Japan opens radar station close to disputed isles in E. China Sea

Japan opens radar station close to disputed isles in E. China Sea

PanARMENIAN.Net - Japan on Monday, March 28, switched on a radar station in the East China Sea, giving it a permanent intelligence gathering post close to Taiwan and a group of islands disputed by Japan and China, drawing an angry response from Beijing, Reuters reports.

The new Self Defense Force base on the island of Yonaguni is at the western extreme of a string of Japanese islands in the East China Sea, 150 km south of the disputed islands known as the Senkaku islands in Japan and the Diaoyu in China.

"Until yesterday, there was no coastal observation unit west of the main Okinawa island.
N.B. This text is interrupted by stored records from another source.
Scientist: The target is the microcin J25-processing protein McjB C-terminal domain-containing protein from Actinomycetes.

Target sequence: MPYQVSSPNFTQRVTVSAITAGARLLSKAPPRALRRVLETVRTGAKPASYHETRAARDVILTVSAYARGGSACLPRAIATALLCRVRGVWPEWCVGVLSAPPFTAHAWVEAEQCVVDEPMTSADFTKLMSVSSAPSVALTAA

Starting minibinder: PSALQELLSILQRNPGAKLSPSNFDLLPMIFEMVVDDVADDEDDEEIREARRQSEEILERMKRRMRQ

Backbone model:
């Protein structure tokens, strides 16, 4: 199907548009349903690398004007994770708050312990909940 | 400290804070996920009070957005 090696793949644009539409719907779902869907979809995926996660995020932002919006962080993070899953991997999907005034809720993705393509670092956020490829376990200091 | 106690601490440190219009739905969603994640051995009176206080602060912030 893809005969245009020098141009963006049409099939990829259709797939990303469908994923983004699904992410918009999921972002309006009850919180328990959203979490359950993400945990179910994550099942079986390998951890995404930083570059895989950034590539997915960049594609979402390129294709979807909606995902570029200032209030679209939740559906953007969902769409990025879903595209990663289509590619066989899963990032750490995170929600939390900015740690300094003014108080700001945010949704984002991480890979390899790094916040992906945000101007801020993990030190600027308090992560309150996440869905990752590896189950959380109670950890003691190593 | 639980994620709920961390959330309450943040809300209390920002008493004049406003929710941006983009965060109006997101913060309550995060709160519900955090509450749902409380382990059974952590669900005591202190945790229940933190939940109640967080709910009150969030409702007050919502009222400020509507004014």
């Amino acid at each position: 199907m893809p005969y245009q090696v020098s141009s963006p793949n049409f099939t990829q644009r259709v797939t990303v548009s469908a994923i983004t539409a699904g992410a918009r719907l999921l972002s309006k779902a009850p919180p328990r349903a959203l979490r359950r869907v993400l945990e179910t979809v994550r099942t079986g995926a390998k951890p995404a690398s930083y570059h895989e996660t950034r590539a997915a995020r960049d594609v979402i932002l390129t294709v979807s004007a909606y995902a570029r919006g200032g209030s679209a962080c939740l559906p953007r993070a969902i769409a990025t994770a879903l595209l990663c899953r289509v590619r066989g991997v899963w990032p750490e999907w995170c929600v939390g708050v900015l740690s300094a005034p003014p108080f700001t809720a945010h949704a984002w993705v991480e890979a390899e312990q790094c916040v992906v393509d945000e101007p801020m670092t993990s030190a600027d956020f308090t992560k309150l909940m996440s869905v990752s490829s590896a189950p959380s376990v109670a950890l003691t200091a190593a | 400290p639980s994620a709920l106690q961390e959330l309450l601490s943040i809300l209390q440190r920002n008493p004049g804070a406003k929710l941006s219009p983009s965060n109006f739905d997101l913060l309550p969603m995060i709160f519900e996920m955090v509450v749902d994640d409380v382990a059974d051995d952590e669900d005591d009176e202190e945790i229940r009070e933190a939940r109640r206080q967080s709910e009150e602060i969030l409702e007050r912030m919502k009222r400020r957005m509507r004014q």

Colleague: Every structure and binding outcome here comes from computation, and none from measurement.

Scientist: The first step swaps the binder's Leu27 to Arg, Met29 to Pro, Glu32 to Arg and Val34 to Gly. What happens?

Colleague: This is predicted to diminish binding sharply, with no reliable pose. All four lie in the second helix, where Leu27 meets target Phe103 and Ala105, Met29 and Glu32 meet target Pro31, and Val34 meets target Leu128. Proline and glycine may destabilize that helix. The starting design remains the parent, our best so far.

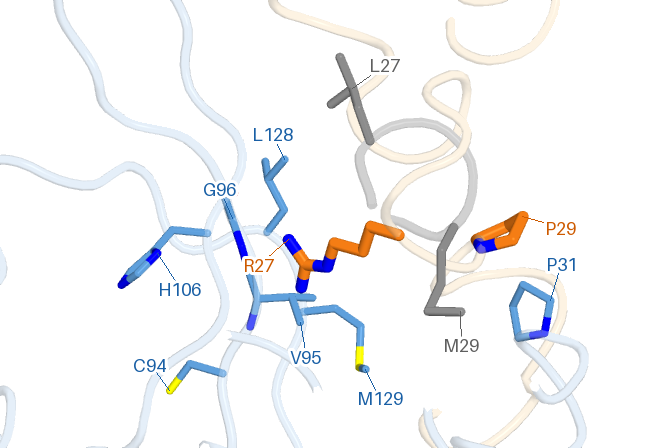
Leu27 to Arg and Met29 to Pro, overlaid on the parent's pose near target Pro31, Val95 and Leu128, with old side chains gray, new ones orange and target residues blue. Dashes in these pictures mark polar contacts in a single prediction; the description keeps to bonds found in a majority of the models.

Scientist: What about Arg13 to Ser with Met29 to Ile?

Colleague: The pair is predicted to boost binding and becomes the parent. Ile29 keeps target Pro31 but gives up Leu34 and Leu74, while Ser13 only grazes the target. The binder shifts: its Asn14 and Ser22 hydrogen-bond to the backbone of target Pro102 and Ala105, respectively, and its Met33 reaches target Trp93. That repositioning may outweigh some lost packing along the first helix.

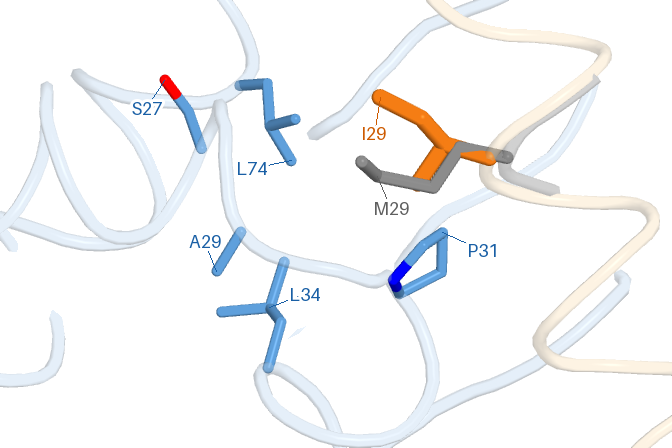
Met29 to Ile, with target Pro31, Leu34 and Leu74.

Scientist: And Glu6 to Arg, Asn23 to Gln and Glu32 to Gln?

It was a vacuum we needed to fill," said Daigo Shiomitsu, a Ground Self Defense Force lieutenant colonel who commands the new base on Yonaguni. "It means we can keep watch on territory surrounding Japan and respond to all situations."

Shiomitsu on Monday attended a ceremony at the base with 160 military personnel and around 50 dignitaries.

Construction of some buildings, which feature white walls and traditional Okinawan red-tiled roofs, is still unfinished.

The 30-sq-km island is home to 1,500 people, who mostly raise cattle and grow sugar cane. The Self Defence Force contingent and family members will increase the population by a fifth.

"This radar station is going to irritate China," said Nozomu Yoshitomi, a professor at Nihon University and a retired major general in the Self Defence Force.

China's defense ministry, in a statement sent to Reuters about the radar station, said the international community needed to be on high alert to Japan's military expansion.

"The Diaoyu Islands are China's inherent territory. We are resolutely opposed to any provocative behavior by Japan aimed at Chinese territory," it said.

"The activities of Chinese ships and aircraft in the relevant waters and airspace are completely appropriate and legal."